(Stored data)
==*==
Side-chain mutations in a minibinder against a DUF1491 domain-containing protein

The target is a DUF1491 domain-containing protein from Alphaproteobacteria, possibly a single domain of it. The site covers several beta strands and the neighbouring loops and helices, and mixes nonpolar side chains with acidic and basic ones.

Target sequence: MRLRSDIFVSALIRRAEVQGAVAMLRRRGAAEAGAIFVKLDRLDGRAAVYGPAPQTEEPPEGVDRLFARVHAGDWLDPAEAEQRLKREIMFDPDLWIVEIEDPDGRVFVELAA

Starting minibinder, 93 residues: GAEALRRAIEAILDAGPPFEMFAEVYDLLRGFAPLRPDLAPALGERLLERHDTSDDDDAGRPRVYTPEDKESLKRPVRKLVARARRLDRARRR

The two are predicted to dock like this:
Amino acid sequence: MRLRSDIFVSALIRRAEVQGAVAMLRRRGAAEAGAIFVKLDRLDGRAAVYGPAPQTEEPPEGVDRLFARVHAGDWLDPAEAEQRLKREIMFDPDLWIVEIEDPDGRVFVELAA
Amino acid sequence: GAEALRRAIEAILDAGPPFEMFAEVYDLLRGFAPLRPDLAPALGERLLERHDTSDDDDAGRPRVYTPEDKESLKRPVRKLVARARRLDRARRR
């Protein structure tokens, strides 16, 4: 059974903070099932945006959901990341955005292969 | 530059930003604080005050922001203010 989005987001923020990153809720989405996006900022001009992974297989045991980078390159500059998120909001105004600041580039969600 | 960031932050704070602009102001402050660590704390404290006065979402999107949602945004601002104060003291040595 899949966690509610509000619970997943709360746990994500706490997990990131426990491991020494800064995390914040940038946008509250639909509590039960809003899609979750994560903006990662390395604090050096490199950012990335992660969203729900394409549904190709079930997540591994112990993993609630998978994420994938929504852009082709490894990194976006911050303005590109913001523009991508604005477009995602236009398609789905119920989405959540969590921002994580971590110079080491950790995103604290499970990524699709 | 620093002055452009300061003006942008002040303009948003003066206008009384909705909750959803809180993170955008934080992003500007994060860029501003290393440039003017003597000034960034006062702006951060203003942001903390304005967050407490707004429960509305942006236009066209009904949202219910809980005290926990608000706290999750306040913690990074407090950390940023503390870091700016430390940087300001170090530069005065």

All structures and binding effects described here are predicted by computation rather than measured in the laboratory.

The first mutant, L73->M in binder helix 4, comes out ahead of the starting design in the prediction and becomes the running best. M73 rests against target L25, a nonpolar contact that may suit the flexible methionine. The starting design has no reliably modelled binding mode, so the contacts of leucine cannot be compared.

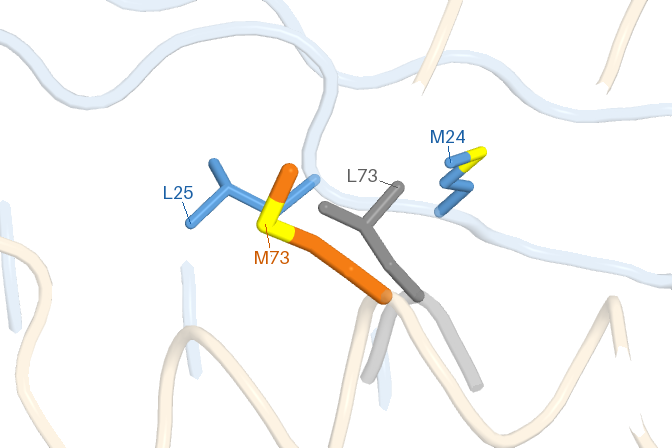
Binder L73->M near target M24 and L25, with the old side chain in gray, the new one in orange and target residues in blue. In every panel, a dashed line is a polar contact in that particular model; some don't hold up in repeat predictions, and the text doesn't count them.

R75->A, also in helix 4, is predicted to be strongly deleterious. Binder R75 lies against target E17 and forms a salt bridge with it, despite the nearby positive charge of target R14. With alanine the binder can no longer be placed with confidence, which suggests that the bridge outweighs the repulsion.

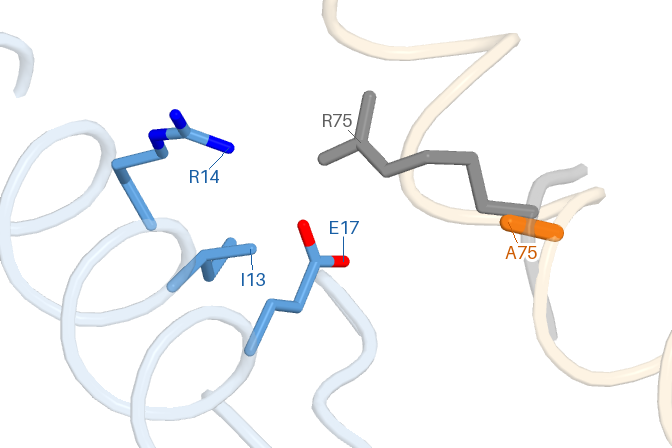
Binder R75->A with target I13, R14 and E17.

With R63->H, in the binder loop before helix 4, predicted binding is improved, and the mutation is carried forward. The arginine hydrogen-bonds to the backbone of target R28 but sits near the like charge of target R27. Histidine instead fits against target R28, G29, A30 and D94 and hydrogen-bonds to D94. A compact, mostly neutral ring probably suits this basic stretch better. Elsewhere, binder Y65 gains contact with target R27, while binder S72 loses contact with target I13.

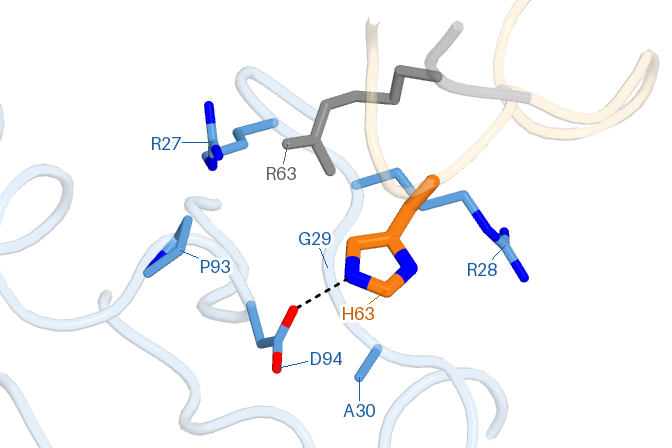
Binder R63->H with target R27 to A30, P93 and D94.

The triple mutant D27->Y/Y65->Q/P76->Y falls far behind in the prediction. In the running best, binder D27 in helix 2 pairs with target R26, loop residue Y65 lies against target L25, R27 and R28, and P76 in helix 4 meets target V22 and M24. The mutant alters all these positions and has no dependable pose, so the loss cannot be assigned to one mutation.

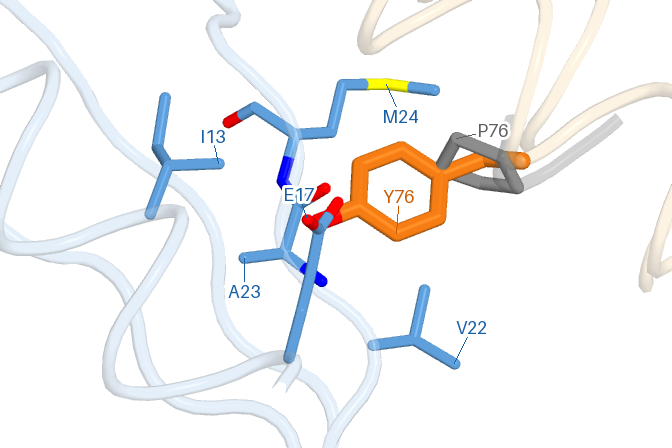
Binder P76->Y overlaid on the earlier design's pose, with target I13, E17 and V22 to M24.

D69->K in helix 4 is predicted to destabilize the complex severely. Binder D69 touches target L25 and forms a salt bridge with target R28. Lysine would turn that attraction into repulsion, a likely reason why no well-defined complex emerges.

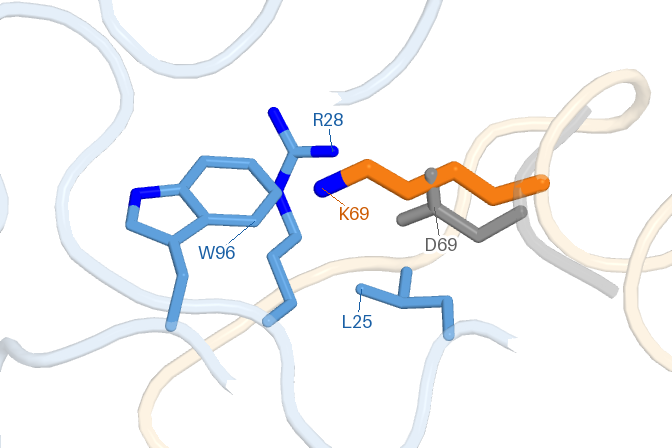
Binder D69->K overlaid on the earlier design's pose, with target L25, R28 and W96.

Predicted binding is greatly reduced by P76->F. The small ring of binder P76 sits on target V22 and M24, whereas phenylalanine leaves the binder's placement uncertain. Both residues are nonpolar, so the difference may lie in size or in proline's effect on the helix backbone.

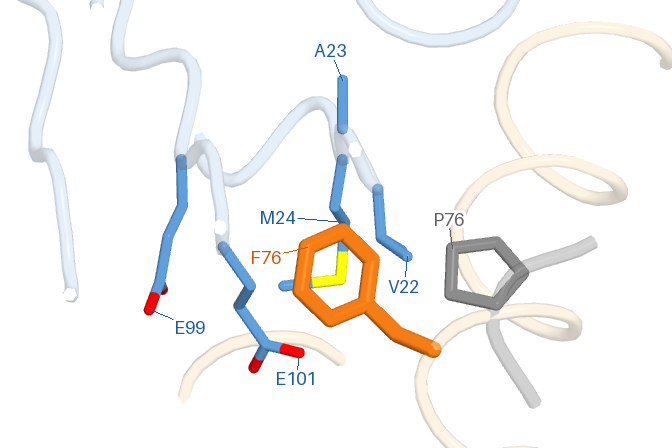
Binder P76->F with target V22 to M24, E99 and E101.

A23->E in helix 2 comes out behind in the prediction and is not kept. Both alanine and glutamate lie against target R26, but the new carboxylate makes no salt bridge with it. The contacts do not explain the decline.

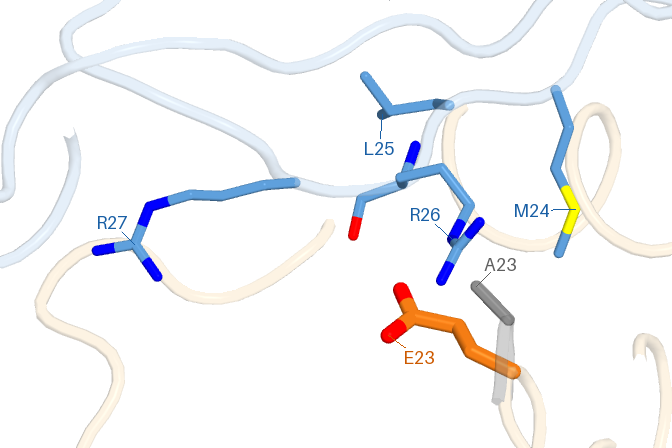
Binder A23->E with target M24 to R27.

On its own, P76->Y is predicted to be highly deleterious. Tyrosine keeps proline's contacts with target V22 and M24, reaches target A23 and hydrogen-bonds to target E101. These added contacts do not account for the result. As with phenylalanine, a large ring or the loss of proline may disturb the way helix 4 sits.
==*==
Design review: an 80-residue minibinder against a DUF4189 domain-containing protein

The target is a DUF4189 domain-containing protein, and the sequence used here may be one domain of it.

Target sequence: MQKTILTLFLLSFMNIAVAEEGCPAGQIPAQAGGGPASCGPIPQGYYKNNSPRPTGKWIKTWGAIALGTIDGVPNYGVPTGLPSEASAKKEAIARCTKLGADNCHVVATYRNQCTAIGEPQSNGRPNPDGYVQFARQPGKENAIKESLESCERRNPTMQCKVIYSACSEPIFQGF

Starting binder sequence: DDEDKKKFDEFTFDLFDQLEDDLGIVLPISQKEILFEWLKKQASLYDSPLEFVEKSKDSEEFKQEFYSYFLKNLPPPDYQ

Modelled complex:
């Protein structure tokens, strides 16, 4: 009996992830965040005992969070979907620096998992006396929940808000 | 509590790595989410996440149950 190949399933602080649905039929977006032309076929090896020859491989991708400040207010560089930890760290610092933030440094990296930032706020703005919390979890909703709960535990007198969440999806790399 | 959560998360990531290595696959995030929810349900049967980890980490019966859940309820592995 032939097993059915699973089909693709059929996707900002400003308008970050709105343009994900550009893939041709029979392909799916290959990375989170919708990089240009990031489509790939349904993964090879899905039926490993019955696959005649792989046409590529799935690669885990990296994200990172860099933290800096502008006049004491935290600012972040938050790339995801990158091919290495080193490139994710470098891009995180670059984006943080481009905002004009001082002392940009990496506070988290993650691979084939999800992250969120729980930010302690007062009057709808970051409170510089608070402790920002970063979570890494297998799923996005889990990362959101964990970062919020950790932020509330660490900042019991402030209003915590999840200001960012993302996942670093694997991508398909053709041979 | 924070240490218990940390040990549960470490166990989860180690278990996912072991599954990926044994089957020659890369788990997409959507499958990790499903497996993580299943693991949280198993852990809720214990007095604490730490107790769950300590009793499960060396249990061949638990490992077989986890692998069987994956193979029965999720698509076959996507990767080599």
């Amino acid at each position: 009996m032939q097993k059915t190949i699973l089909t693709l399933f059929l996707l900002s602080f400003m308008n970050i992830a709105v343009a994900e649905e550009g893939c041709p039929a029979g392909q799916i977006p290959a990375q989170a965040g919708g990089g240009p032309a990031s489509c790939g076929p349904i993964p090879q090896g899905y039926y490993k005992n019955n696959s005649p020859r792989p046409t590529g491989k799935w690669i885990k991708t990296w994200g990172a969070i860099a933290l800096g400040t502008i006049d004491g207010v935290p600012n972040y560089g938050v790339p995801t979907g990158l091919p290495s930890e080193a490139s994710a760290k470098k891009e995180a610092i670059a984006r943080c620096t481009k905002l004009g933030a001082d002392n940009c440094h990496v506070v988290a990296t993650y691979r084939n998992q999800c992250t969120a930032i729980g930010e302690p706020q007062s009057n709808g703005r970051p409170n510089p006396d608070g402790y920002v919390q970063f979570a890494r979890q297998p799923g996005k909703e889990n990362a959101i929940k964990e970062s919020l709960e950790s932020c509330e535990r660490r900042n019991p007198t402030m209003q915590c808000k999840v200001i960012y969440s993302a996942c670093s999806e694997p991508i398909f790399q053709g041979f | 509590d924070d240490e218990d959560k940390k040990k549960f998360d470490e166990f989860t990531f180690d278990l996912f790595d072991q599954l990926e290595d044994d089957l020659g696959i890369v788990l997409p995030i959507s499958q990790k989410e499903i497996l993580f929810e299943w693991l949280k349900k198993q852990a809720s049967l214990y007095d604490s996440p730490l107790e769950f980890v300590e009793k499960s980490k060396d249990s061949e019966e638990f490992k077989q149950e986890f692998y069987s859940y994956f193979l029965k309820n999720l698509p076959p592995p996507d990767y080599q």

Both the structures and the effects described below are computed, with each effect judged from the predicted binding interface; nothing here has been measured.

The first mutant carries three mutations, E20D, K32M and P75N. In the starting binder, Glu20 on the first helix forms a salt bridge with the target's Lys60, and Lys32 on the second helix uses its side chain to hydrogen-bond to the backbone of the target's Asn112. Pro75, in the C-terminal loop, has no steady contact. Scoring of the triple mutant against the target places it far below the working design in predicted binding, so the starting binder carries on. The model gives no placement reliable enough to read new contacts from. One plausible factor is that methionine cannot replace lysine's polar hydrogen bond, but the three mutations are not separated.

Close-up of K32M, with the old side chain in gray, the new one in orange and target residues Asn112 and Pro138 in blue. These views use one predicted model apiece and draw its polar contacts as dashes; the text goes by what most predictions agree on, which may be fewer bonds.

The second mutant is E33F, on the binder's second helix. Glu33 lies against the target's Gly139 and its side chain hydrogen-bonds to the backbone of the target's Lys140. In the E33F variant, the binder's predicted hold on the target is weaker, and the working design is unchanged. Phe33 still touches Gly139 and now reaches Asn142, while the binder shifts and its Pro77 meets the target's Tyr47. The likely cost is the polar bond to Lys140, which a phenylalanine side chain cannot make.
==*==
* [Exercise]
Only the number should be given: how many lines in the entries above contain the string "effects"?

* [Result for this task]
2